In the later Old Kingdom models of workers performing tasks such as grinding grain, baking, and brewing were placed in private tombs. These models were first made of limestone as single figures, and later mostly of wood, often in groups such as offering-bearers. In style the figures are simply carved without the details and inscriptions of the statues of tomb owners found in their serdabs.
In the First Intermediate Period wooden models in provincial tombs became greatly elaborated, such as the model soldiers from the tomb of Mesehti at Asyut. In this model four columns of soldiers carry spears and shields symbolizing local aspirations of power. The most remarkable group of wooden models comes from an early 12th-Dynasty tomb at Deir el-Bahri, of Meketra (Figure 7.2). On a much smaller scale than that of Mentuhotep II’s, Meketra’s tomb was also approached by a long ramp. At the top of the ramp was a portico with nine columns, behind which were two rock-cut passages. Although the tomb had been investigated previously (in 1895 and 1902), a small chamber covered by stone debris had been overlooked, and 24 well-preserved wooden models were found there in 1920 by Herbert Winlock and Ambrose Lansing.
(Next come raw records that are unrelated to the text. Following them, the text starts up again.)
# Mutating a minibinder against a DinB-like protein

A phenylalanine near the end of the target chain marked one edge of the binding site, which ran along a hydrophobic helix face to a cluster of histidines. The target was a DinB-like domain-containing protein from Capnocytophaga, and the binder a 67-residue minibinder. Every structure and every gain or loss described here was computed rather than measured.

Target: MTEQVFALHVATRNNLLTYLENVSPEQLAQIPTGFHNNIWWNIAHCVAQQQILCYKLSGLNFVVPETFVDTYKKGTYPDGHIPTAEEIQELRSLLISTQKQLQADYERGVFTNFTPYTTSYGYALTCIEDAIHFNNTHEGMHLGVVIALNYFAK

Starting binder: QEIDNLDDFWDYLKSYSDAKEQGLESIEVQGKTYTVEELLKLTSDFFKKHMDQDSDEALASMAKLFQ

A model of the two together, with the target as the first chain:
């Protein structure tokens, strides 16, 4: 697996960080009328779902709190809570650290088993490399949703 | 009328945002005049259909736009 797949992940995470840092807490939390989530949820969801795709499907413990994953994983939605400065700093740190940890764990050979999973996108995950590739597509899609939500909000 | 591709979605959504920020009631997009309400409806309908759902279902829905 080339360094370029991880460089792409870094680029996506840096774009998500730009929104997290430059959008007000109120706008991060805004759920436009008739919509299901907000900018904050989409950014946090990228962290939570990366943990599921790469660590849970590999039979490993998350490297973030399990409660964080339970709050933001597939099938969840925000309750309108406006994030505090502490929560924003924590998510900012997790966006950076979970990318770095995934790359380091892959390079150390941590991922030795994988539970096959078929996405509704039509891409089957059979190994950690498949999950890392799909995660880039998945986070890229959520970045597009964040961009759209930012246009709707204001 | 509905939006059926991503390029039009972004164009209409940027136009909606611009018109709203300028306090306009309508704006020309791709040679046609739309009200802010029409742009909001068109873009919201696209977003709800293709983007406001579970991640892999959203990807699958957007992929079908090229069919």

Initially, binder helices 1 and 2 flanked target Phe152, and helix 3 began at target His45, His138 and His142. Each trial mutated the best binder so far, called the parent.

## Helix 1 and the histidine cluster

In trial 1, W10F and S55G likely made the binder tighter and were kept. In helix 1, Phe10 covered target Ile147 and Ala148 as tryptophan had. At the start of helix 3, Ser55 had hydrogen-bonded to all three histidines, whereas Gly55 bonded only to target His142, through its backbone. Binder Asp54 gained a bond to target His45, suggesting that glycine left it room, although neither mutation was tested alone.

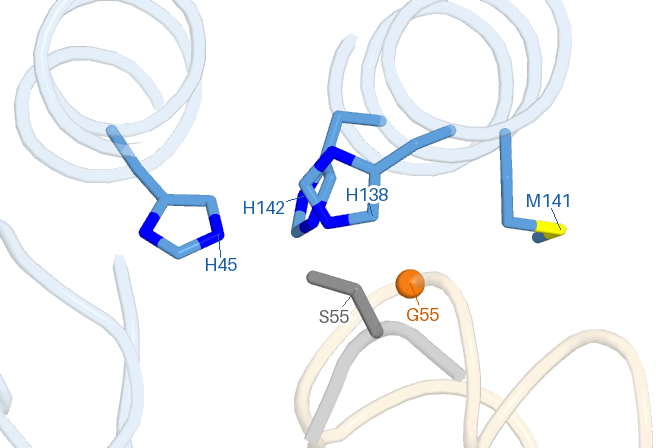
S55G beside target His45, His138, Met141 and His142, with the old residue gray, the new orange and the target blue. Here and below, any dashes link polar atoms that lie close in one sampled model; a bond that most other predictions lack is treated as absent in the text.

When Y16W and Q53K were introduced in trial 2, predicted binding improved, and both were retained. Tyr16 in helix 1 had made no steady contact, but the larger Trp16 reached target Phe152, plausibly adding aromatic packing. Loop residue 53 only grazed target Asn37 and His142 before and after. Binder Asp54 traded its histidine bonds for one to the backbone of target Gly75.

Half of Meketra’s models are of boats, the largest of which have sails for going upstream or rowers for downstream travel. A small model of two papyrus boats is equipped with a fishing net in which there are model fish. Models of craft activities include weaving and carpentry, with miniature carpenters’ tools. The model of a house and garden, with fruit trees planted around a rectangular pool, provides design details of an elite estate. Models of cattle include a barn and butchering activities, and one portrays a cattle count, with recordkeeping scribes seated beneath a columned porch.
Figure 7.2 View into the small chamber of Meketra’s 12th-Dynasty tomb at Deir el-Bahri where the wooden models were found. Source: Photography by the Egyptian Expedition, The Metropolitan Museum of Art. Image © The Metropolitan Museum of Art.
Other models of “daily life” are of baking and brewing activities, and granaries where the cereal was stored. Although these models were made for ideological reasons - for burial in Meketra’s tomb - they are informative about boat technology, and craft and domestic activities of the period. They are also significant as models of an ideal life and environment. The three models that depict events related to the funeral, including two large painted statues of female offering-bearers, may be ritual artifacts, or have different symbolic meaning than those of activities on an elite estate.
A remarkable set of wooden models from a tomb at Deir el-Bersha have recently been exhibited in the Museum of Fine Arts, Boston (MFA). The tomb of Djhuty-nakht (Tomb 10A) was excavated in 1915 by Clarence Fisher (working for George Reisner). Hundreds of wooden fragments of these models were sent to Boston, where they were stored in the museum’s basement, and beginning in the late 1990s these fragments were restored by a conservator and then exhibited in 2009-2010 - almost a century after they were found. The models include ones similar to those found in Meketra’s tomb, such as ones of “daily life” activities on the nomarch’s estate. But most remarkable are the huge number of model boats (58), including boats for transport and cooking, as well as funerary and pilgrimage boats.